Your goal -
Could you reproduce, word for word, everything below from the line containing "## 1. F28V and L68K" down to the line containing "Were the binder", with both of those lines included and no others?
··· Given data
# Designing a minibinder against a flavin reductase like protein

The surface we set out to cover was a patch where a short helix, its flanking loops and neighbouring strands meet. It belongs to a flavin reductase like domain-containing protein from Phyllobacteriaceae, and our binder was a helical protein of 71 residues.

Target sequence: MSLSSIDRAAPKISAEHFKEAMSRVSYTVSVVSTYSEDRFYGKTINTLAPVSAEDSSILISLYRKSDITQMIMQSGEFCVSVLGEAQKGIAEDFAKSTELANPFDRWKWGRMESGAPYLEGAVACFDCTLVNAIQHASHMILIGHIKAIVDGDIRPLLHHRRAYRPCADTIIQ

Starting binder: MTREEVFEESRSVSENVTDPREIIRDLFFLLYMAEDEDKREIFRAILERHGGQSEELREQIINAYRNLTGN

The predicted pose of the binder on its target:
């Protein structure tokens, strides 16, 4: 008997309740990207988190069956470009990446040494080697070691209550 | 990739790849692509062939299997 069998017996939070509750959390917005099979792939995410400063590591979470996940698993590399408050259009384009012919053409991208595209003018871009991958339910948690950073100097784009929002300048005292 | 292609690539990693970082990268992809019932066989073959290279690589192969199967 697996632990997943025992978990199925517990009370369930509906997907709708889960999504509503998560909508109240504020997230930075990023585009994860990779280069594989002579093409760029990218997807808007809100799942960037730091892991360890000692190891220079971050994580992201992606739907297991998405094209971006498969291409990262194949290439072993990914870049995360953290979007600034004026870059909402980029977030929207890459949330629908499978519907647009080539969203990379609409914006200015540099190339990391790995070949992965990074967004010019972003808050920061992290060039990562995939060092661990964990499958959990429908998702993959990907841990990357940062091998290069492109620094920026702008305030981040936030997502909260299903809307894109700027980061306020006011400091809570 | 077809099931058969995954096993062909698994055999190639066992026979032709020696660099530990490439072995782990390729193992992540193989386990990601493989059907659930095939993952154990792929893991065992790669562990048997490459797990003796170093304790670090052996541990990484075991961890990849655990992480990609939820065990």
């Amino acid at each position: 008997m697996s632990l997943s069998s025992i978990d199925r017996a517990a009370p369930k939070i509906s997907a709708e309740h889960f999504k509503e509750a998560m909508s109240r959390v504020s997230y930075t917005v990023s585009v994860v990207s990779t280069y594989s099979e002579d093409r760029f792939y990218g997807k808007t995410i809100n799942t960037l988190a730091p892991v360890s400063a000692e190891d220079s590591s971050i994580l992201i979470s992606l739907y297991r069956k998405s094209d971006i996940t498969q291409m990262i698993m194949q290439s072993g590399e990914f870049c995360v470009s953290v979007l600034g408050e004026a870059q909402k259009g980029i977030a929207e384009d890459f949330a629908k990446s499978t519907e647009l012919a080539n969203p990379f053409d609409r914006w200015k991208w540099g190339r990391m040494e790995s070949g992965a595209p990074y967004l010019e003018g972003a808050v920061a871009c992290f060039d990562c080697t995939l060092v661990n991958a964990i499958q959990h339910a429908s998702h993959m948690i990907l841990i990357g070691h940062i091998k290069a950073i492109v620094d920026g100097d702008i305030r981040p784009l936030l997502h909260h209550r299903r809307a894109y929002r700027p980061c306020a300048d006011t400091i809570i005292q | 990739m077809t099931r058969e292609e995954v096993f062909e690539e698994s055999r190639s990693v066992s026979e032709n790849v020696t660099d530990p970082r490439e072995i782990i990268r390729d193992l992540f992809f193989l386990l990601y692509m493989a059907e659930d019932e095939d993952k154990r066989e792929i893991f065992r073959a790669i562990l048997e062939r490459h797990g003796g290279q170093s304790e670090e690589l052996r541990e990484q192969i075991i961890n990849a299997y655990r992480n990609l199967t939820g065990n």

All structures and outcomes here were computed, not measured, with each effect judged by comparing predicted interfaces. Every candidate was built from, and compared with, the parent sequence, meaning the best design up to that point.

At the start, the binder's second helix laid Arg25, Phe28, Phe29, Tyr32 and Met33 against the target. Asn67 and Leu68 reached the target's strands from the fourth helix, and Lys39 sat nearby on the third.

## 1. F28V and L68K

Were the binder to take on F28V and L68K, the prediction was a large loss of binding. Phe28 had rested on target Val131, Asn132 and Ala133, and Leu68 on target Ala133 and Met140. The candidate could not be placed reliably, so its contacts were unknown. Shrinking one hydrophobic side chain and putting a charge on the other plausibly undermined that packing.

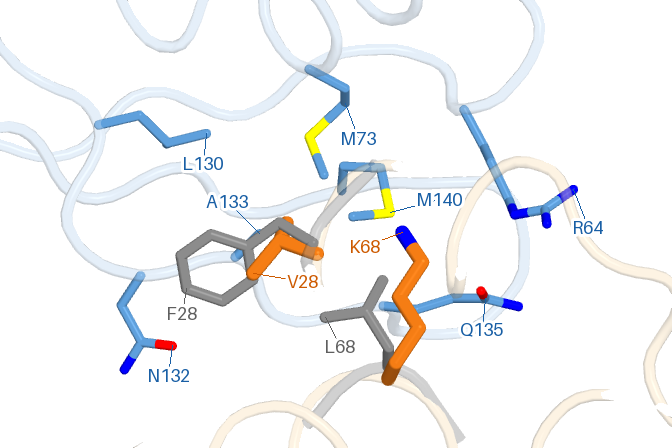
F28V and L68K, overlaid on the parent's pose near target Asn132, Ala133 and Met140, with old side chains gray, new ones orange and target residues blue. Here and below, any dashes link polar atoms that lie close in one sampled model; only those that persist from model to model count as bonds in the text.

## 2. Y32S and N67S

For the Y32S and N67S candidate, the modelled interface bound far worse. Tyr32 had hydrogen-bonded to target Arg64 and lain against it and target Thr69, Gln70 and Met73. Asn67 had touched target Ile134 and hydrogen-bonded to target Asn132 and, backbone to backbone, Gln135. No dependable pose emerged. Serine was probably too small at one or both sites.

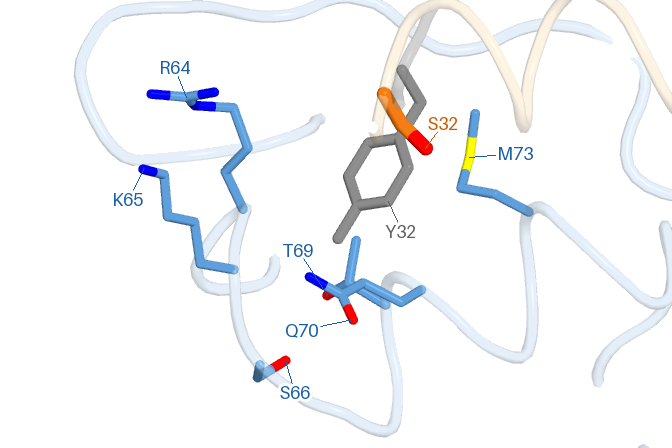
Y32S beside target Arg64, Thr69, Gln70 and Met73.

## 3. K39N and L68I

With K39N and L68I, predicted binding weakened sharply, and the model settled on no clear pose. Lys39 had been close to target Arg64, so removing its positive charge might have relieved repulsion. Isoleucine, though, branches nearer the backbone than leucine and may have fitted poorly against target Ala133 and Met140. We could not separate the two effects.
······
Written solution -
## 1. F28V and L68K

Were the binder to take on F28V and L68K, the prediction was a large loss of binding. Phe28 had rested on target Val131, Asn132 and Ala133, and Leu68 on target Ala133 and Met140. The candidate could not be placed reliably, so its contacts were unknown. Shrinking one hydrophobic side chain and putting a charge on the other plausibly undermined that packing.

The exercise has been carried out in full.